O centro de São Paulo (visto de dentro do metrô Brás)

Desde que eu mudei de casa, o semi-confinamento se tornou um pouco mais leve, graças à facilidade do acesso para comprar comida e à redução do foco em me descontaminar com álcool, pois onde eu alugo agora os comércios mais próximos não exigem que eu saia com o verdadeiro cantil inflamável que eu tinha que levar onde eu morava, e como são menores (onde os balcões e prateleiras ocupam mais ou menos um terço do espaço, dividindo o espaço dos clientes e o dos funcionários), não acumulam tanta gente como é onde eu alugava – sem contar a vizinhança mais afeita às máscaras, o que diminui a sensação de ser visto como o louco paranóico da pandemia (o que devo ser mesmo, a julgar pela quantidade de álcool que eu vinha gastando, mas ser visto como o louco paranóico da pandemia é pior do que ser ele). Mesmo assim nada disso me encorajou a ir para o centro por causa da comemoração do aniversário da cidade.

É difícil aceitar que o assunto da comemoração tenham sido nem sei quais eventos em vez do cuidado e a proteção contra as aglomerações. Mesmo que se argumente que só se entra em algum lugar com o passaporte da vacina (e não sei se isso está sendo assim ou não), é uma forma sutil de negacionismo tratar o passaporte como um passe-ivre para aglomerações.
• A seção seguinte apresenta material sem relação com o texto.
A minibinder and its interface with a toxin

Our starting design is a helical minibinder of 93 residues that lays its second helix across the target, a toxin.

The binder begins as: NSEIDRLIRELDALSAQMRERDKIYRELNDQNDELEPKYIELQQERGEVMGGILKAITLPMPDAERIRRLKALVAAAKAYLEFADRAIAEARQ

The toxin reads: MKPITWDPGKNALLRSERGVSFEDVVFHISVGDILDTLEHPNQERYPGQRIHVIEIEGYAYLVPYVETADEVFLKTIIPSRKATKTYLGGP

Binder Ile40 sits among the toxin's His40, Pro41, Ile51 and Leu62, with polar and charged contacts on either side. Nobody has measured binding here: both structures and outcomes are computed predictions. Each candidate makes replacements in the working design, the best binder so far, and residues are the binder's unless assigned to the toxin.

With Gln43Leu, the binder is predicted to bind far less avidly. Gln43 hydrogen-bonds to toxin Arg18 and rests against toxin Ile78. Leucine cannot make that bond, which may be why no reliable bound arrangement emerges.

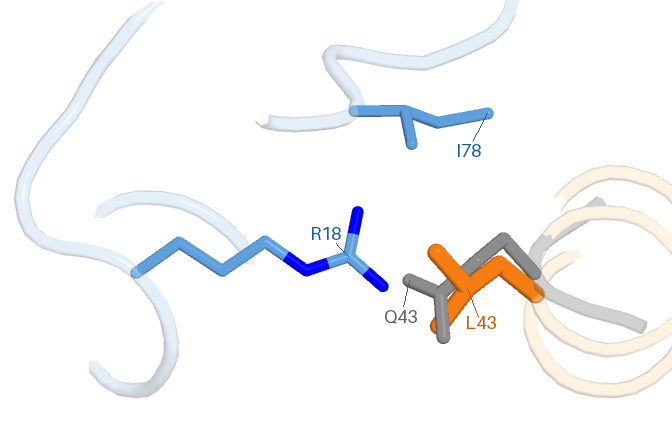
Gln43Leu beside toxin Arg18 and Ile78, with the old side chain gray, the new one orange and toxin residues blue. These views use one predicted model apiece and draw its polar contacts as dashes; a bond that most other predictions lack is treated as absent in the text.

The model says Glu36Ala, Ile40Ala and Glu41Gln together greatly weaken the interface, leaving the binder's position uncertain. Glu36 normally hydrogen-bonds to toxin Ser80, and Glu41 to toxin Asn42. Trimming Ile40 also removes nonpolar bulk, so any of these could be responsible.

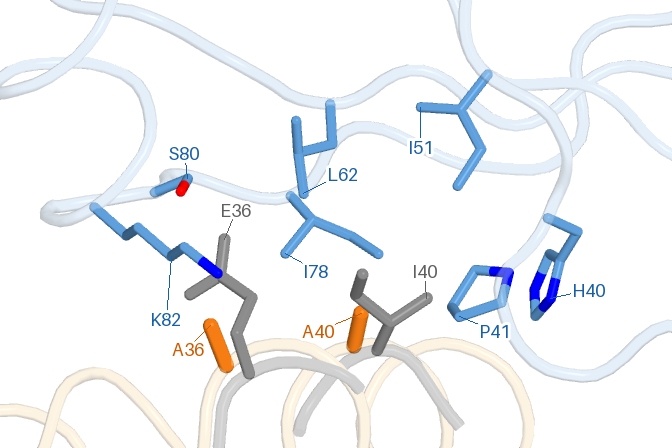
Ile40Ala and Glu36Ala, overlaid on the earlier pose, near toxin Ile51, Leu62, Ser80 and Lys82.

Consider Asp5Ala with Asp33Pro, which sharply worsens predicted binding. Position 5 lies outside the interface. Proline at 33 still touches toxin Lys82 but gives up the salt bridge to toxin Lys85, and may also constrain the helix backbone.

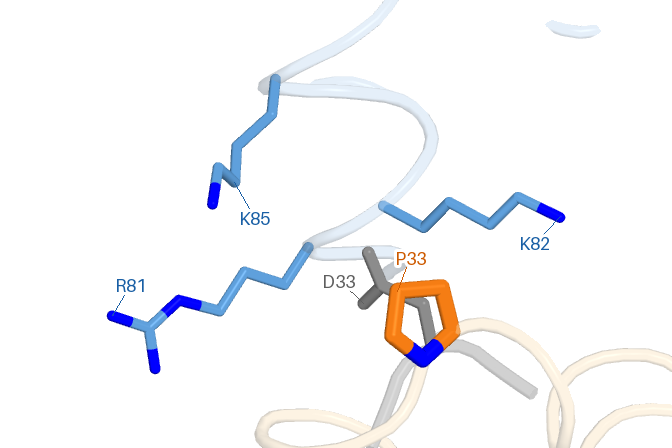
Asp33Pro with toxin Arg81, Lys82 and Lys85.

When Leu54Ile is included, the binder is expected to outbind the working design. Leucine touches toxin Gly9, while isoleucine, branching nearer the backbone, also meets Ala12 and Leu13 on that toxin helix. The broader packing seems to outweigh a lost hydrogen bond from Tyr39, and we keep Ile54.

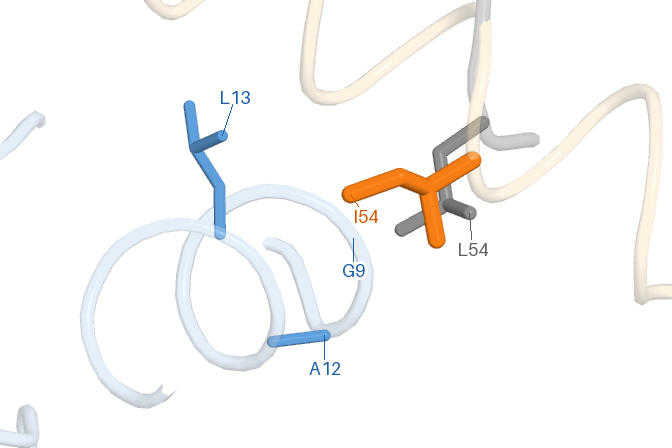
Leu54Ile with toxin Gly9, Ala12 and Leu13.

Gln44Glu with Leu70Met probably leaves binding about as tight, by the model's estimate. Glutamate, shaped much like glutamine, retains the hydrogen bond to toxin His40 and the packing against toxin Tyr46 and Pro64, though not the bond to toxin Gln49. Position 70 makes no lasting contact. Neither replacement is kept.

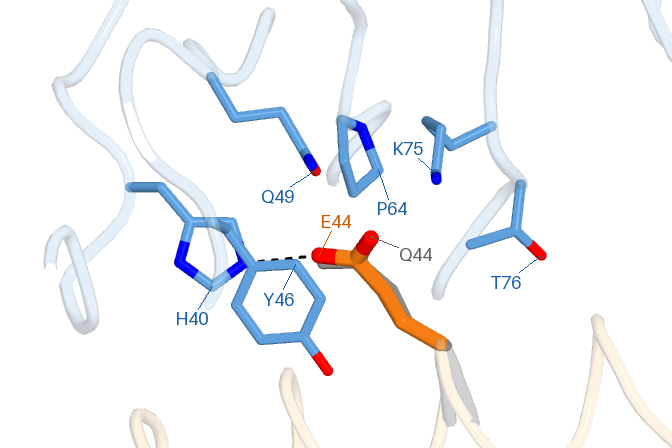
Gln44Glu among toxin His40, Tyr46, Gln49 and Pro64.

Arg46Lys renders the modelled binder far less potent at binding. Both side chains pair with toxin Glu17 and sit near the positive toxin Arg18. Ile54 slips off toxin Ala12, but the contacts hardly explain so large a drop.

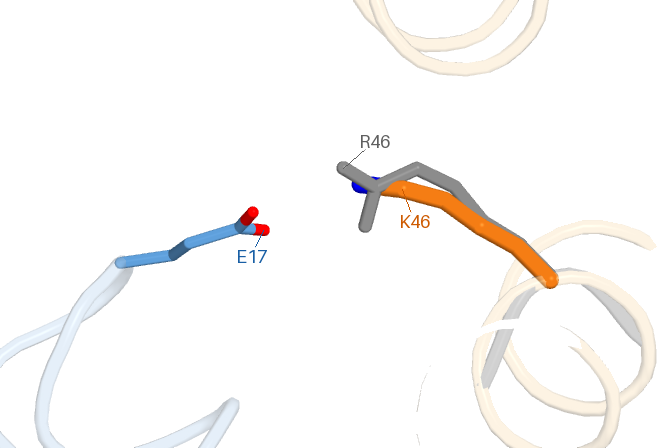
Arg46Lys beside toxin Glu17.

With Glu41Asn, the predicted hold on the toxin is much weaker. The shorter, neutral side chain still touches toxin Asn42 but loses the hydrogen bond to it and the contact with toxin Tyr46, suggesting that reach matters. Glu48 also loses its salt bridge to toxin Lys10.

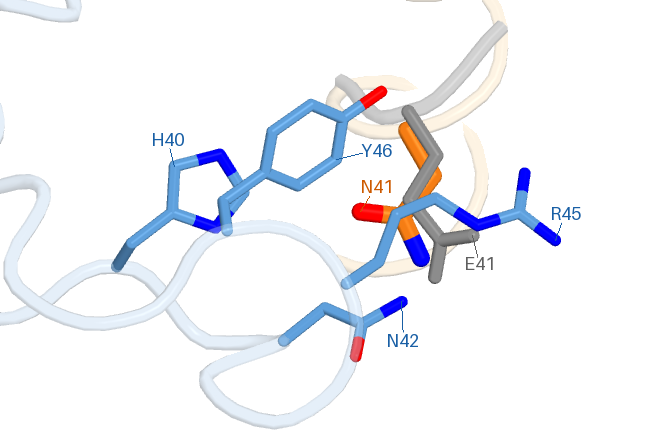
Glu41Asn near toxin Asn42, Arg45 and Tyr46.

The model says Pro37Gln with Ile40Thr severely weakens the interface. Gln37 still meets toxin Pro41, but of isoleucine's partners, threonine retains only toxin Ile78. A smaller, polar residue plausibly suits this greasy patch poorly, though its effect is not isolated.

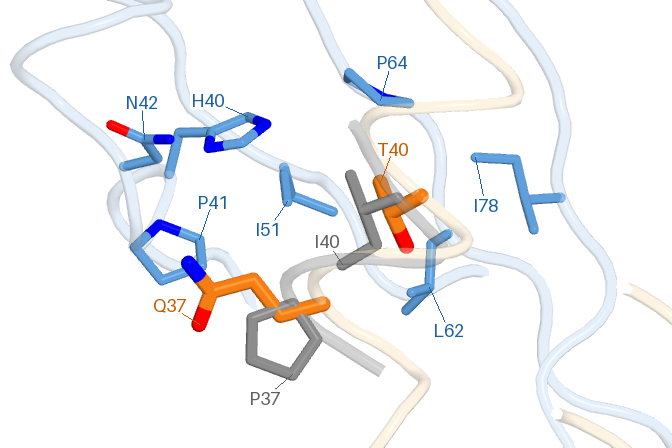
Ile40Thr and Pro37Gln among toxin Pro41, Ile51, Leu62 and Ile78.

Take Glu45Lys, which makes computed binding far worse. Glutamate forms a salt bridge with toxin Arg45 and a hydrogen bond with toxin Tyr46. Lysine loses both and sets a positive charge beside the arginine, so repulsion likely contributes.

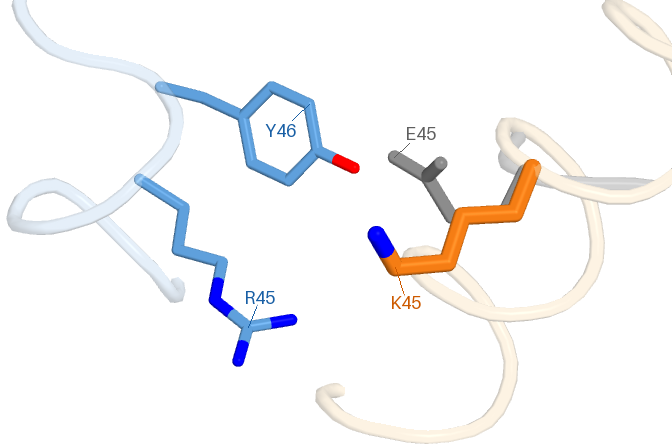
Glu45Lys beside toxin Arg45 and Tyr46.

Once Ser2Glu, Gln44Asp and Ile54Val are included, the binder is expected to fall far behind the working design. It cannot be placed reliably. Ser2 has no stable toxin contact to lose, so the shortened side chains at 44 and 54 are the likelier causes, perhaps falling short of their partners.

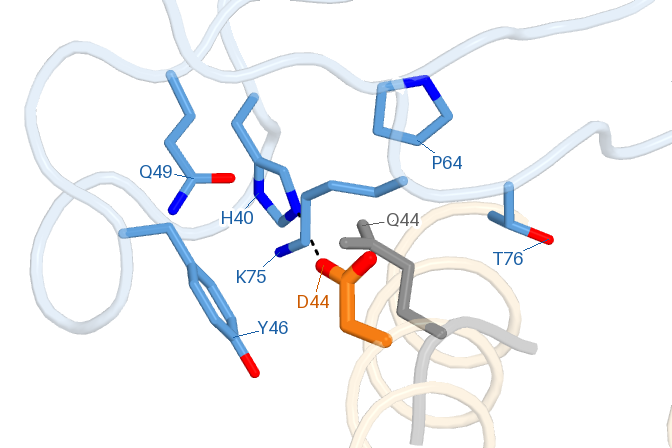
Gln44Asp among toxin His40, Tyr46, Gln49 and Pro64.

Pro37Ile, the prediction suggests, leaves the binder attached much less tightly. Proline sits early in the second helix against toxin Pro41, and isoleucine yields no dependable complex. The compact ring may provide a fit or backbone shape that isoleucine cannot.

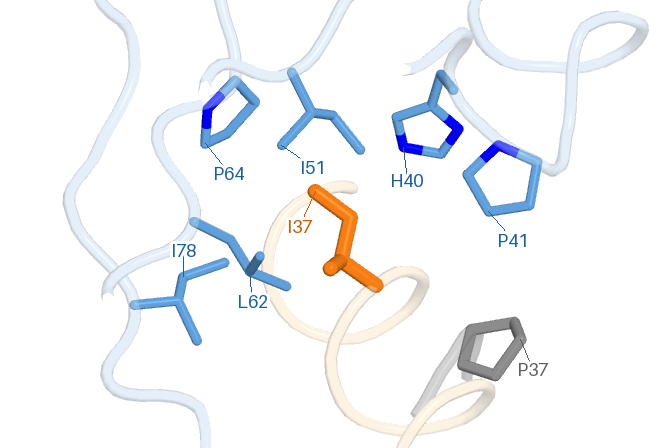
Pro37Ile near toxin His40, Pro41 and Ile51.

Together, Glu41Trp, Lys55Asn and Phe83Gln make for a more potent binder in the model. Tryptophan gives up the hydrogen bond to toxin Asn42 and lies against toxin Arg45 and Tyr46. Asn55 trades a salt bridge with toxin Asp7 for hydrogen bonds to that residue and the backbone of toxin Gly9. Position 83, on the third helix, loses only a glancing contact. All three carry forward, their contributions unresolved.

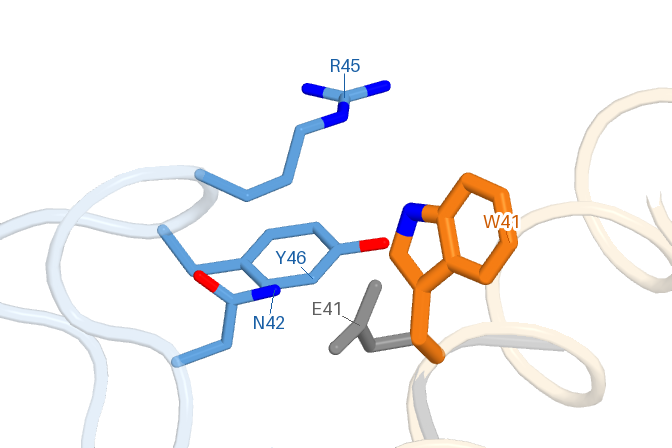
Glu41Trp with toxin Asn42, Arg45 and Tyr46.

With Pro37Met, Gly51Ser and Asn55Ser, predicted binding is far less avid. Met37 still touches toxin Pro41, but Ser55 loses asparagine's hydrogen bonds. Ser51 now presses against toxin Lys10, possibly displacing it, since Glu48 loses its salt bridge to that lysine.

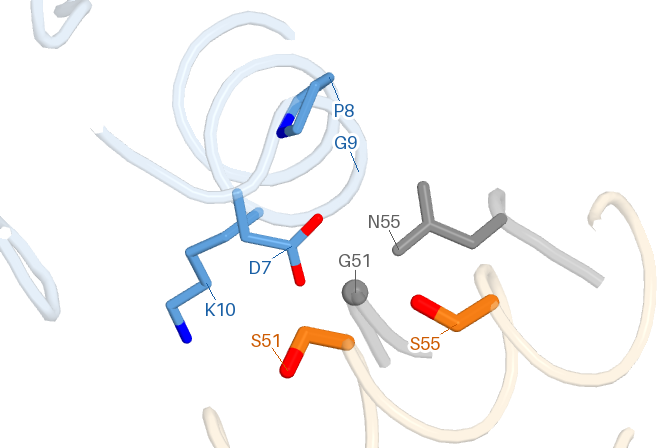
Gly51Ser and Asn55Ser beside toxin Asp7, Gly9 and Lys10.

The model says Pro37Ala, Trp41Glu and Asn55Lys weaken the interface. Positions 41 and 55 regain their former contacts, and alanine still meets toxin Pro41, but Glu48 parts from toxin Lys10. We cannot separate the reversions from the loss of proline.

Mas o pior desde aniversário da cidade foram as notícias nas redes sociais do pe. Júlio Lancelotti sobre a remoção dos moradores de rua, junto com os seus pertences, de lugares como a Praça da Sé ou do Pátio do Colégio. Além de serem cotidianamente desumanizados pela ausência de políticas públicas decentes que resgatem a sua dignidade, esta desumanização se torna a única política pública que o governo oferece a eles de fato: sumam! – se bem que apenas mandar sumirem ainda seria menos pior do que o que foi feito: retirá-los à força de onde estão todos os dias sem se incomodarem com a sorte deles nos outros dias.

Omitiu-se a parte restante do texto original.